Repeat word for word every line from the one holding "Colleague: It ranks about" to the end of the material below.
-------- Data excerpts
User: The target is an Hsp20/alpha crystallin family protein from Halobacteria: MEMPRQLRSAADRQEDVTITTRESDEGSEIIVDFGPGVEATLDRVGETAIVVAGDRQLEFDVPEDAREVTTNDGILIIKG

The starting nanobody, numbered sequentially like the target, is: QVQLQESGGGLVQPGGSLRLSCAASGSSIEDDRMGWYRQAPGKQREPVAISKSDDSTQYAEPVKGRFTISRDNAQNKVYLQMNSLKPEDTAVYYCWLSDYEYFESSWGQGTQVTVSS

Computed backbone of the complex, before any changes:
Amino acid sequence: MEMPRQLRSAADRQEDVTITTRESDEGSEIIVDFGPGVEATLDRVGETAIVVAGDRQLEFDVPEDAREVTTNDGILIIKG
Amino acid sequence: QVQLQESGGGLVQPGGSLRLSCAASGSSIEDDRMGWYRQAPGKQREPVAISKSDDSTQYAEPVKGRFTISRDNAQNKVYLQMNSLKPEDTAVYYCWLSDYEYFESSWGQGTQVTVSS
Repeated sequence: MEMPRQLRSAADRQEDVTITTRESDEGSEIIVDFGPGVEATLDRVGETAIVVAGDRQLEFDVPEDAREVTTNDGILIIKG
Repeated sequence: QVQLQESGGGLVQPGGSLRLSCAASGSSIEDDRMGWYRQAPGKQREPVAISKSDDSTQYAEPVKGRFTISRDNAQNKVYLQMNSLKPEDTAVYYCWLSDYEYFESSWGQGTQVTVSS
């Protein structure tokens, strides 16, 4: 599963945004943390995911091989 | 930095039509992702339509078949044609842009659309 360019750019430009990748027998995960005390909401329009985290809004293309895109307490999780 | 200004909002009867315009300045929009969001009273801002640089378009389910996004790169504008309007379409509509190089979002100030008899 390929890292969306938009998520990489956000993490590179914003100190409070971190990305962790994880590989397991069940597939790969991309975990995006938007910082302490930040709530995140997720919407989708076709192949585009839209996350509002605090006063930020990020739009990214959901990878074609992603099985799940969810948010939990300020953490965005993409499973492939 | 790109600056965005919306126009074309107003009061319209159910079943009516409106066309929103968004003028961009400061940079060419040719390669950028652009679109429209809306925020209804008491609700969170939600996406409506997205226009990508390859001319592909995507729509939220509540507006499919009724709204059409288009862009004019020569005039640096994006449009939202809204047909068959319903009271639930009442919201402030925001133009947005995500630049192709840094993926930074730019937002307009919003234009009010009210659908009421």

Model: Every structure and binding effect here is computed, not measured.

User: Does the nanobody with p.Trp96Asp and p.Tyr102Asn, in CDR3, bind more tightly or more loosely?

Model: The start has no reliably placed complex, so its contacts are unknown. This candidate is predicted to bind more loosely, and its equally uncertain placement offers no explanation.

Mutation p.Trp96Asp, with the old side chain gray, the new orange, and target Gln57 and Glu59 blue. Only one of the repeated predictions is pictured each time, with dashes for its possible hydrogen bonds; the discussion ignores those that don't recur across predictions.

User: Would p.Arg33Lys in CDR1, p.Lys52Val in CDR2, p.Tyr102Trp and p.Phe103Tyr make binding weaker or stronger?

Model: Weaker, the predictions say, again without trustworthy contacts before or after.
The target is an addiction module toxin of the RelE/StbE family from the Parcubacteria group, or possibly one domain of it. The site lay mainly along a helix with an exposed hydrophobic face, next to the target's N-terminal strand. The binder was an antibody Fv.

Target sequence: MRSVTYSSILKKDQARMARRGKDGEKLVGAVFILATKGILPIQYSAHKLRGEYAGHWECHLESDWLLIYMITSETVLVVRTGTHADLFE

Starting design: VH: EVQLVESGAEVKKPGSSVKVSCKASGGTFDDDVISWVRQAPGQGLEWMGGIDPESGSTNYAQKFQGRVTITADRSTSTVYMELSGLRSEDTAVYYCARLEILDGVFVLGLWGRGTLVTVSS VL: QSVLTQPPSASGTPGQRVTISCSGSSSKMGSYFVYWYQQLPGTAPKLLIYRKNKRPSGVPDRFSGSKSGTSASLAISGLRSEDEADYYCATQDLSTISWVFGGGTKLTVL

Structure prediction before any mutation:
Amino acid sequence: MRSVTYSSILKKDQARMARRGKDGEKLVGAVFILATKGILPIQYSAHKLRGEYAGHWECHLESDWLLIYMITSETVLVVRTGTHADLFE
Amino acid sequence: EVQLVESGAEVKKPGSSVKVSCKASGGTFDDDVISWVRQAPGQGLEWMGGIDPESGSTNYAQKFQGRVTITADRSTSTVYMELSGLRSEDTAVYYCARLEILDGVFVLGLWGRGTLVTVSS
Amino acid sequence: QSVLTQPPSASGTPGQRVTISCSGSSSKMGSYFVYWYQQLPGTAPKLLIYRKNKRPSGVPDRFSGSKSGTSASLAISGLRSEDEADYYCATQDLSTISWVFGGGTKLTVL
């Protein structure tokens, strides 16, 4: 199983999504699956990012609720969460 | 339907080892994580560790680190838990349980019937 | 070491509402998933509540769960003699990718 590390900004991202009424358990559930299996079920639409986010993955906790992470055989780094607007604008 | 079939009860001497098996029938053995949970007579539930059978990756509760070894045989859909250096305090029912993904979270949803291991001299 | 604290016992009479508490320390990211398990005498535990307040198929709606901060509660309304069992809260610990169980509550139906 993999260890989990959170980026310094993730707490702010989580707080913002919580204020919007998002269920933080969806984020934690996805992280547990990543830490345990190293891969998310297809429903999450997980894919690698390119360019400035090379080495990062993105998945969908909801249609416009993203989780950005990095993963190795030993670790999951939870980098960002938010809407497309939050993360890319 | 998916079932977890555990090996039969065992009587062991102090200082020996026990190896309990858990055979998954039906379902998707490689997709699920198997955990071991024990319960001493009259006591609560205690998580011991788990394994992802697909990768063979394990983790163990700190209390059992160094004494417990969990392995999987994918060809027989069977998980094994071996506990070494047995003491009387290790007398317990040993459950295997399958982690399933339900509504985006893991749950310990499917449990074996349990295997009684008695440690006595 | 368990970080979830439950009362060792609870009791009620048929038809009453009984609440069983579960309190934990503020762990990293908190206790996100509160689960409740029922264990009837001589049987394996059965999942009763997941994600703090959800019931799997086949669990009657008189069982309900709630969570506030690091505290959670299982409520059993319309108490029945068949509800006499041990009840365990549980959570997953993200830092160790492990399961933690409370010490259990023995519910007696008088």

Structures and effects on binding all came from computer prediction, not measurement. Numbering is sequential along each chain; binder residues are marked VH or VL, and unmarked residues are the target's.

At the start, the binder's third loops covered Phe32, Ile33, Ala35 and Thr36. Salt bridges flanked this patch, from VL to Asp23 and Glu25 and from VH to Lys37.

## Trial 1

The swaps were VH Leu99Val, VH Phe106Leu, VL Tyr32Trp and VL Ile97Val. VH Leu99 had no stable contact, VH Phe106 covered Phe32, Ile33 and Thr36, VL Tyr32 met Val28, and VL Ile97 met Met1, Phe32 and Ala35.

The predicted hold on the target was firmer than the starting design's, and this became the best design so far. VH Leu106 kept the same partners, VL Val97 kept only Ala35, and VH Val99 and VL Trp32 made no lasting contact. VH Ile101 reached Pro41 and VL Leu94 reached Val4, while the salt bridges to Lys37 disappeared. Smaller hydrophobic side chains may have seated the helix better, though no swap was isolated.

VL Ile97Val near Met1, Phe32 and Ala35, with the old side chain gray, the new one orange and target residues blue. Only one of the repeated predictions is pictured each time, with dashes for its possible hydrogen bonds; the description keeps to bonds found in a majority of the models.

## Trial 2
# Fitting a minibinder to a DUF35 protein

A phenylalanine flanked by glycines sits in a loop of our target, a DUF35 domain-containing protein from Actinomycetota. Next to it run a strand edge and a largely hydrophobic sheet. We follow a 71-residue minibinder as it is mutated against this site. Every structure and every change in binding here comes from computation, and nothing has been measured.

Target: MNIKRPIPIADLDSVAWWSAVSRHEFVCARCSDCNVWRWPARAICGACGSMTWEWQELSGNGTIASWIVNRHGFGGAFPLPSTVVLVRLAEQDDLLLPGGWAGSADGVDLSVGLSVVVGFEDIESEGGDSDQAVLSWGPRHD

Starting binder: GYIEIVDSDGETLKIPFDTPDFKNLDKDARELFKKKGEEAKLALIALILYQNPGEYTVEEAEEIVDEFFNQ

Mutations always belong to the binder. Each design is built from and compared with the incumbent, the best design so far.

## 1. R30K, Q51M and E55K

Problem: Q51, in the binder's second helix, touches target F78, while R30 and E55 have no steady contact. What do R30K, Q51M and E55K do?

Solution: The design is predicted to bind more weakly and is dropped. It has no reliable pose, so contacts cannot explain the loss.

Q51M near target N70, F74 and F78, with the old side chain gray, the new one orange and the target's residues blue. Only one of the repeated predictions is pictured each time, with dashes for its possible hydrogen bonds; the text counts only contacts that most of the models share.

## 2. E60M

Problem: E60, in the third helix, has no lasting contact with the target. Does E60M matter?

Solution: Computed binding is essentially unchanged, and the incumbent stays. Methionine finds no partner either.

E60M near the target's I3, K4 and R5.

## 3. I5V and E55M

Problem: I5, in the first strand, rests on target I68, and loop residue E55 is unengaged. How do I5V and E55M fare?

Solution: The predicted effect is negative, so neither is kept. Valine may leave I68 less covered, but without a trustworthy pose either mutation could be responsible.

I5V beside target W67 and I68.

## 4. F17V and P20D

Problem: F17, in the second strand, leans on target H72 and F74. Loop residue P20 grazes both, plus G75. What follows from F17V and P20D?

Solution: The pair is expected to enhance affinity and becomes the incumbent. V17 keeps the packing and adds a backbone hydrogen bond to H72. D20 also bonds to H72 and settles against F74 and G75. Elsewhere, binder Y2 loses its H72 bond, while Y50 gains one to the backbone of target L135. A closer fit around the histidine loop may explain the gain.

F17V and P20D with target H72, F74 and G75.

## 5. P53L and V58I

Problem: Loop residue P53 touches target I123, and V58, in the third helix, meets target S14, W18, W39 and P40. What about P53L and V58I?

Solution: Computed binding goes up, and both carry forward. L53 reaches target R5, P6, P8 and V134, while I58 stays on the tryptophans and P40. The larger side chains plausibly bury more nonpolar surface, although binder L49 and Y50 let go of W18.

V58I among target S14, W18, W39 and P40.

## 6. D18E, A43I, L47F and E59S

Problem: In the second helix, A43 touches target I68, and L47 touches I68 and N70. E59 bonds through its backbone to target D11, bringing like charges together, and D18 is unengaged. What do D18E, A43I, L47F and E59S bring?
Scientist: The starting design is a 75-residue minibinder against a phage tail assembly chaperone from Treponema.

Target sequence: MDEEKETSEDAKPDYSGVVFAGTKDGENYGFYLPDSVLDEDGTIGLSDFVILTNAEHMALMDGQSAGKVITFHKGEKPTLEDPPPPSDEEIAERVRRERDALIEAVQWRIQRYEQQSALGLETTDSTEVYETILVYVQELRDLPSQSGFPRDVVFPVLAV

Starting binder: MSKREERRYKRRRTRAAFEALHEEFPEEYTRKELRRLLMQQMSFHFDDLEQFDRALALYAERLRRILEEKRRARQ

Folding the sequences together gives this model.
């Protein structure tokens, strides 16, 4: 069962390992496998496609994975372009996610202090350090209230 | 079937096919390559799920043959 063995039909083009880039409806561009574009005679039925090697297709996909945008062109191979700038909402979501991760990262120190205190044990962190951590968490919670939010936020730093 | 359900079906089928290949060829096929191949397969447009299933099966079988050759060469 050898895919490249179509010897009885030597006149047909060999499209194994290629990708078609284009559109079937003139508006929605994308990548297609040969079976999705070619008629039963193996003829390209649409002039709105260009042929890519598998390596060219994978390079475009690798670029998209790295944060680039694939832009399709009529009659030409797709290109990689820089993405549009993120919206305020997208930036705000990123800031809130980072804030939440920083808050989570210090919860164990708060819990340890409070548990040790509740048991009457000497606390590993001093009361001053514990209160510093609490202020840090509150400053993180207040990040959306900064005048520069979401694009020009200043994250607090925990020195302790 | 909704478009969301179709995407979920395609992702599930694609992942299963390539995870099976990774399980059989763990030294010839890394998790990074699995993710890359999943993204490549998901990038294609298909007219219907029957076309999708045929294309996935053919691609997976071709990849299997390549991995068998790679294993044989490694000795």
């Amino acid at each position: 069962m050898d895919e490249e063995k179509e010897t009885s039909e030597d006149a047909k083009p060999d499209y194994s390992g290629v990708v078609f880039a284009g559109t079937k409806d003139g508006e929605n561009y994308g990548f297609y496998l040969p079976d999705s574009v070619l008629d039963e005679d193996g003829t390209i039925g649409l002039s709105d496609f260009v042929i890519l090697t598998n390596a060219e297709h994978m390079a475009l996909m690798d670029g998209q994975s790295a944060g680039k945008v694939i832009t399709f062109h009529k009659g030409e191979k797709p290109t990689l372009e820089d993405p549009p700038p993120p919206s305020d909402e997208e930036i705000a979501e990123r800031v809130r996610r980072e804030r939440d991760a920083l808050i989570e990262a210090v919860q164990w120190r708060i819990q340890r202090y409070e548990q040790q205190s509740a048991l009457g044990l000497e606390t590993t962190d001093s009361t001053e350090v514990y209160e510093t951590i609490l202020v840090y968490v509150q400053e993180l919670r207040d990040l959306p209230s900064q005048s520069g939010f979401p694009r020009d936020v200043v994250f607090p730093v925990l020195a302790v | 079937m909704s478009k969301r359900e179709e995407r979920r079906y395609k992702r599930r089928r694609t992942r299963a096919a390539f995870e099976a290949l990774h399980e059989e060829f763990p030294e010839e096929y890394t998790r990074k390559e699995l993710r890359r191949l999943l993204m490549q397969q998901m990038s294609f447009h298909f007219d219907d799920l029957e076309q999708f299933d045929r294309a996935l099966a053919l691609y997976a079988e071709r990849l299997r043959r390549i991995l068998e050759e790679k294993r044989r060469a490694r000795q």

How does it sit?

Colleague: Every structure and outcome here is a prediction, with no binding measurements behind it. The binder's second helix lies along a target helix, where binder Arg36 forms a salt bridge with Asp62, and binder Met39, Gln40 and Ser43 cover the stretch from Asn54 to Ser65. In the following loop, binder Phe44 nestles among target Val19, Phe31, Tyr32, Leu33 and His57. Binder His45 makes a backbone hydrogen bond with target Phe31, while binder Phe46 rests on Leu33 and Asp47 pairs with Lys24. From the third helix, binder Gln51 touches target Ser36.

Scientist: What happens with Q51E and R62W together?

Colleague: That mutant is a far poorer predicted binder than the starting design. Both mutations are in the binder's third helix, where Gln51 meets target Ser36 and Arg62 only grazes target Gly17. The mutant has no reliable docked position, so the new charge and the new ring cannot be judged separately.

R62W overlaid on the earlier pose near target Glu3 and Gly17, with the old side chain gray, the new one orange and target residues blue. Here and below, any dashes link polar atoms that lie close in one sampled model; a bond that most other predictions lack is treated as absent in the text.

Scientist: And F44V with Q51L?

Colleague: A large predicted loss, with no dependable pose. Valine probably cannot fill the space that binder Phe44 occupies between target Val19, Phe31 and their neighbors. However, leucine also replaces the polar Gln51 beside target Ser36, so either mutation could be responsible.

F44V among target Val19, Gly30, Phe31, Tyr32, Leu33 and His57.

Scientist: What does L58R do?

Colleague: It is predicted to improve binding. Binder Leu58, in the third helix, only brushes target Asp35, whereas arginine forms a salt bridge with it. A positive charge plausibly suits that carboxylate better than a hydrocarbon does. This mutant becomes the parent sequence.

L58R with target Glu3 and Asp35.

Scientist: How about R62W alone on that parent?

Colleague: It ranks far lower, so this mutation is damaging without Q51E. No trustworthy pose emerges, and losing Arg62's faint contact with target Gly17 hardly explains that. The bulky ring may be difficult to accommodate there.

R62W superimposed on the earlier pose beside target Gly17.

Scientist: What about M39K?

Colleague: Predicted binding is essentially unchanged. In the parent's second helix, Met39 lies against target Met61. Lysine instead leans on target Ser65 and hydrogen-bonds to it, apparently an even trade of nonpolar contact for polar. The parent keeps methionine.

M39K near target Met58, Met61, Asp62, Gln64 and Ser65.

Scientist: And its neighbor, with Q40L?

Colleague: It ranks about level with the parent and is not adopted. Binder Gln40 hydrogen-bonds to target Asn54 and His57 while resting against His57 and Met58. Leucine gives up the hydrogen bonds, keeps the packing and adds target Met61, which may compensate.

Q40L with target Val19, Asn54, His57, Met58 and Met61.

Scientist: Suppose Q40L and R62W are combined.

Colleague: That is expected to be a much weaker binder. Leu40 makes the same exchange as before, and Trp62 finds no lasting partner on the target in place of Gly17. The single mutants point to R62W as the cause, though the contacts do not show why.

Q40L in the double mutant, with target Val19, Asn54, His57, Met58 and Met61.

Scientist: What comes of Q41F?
----------------
#### Worked solution:
Colleague: It ranks about level with the parent and is not adopted. Binder Gln40 hydrogen-bonds to target Asn54 and His57 while resting against His57 and Met58. Leucine gives up the hydrogen bonds, keeps the packing and adds target Met61, which may compensate.

Q40L with target Val19, Asn54, His57, Met58 and Met61.

Scientist: Suppose Q40L and R62W are combined.

Colleague: That is expected to be a much weaker binder. Leu40 makes the same exchange as before, and Trp62 finds no lasting partner on the target in place of Gly17. The single mutants point to R62W as the cause, though the contacts do not show why.

Q40L in the double mutant, with target Val19, Asn54, His57, Met58 and Met61.

Scientist: What comes of Q41F?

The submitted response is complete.